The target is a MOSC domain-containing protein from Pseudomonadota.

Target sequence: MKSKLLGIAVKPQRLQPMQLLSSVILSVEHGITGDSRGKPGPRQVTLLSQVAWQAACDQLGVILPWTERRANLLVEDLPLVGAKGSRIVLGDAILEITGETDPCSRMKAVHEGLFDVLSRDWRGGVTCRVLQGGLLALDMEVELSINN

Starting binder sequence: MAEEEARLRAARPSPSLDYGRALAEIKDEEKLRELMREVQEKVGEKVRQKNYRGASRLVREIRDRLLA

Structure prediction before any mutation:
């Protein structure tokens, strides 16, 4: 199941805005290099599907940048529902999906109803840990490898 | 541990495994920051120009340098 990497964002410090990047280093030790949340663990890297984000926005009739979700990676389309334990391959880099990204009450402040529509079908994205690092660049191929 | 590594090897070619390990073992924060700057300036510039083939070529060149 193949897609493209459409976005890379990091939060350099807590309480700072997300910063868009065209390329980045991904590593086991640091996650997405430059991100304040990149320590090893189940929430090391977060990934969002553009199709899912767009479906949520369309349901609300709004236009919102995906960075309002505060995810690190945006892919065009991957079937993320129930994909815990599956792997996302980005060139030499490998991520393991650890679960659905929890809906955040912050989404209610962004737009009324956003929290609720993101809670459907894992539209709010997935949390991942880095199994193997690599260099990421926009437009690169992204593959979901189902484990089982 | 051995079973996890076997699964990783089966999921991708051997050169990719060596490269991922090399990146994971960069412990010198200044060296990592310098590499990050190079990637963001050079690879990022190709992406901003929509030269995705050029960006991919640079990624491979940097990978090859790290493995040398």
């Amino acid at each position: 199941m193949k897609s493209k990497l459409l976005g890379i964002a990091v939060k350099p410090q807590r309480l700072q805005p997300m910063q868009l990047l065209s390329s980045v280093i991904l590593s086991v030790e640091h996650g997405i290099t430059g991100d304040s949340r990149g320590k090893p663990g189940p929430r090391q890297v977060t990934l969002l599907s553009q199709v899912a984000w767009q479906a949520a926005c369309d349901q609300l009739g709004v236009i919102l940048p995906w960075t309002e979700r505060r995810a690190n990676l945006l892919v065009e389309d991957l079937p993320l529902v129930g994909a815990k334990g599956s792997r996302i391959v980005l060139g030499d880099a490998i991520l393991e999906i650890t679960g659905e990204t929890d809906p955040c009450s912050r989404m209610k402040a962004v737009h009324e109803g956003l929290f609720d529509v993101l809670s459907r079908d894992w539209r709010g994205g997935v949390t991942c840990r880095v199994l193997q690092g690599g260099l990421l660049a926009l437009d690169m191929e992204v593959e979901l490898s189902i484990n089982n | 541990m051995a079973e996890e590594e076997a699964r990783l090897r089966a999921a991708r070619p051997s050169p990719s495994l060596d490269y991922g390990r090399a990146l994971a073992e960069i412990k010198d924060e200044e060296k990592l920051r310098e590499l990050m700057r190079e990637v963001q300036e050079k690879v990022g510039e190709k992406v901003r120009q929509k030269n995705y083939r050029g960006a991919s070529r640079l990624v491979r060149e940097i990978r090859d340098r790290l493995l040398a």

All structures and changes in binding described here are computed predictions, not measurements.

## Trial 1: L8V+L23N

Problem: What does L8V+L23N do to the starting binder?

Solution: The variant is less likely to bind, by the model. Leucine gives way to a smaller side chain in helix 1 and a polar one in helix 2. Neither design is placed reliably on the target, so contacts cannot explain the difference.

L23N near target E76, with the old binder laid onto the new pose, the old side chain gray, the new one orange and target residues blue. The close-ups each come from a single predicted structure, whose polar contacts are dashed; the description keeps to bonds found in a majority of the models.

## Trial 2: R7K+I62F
+===+
Problem to work on:
When a line above includes the word "sequence", please list that line.

Reply:
Target sequence: MKSKLLGIAVKPQRLQPMQLLSSVILSVEHGITGDSRGKPGPRQVTLLSQVAWQAACDQLGVILPWTERRANLLVEDLPLVGAKGSRIVLGDAILEITGETDPCSRMKAVHEGLFDVLSRDWRGGVTCRVLQGGLLALDMEVELSINN
Starting binder sequence: MAEEEARLRAARPSPSLDYGRALAEIKDEEKLRELMREVQEKVGEKVRQKNYRGASRLVREIRDRLLA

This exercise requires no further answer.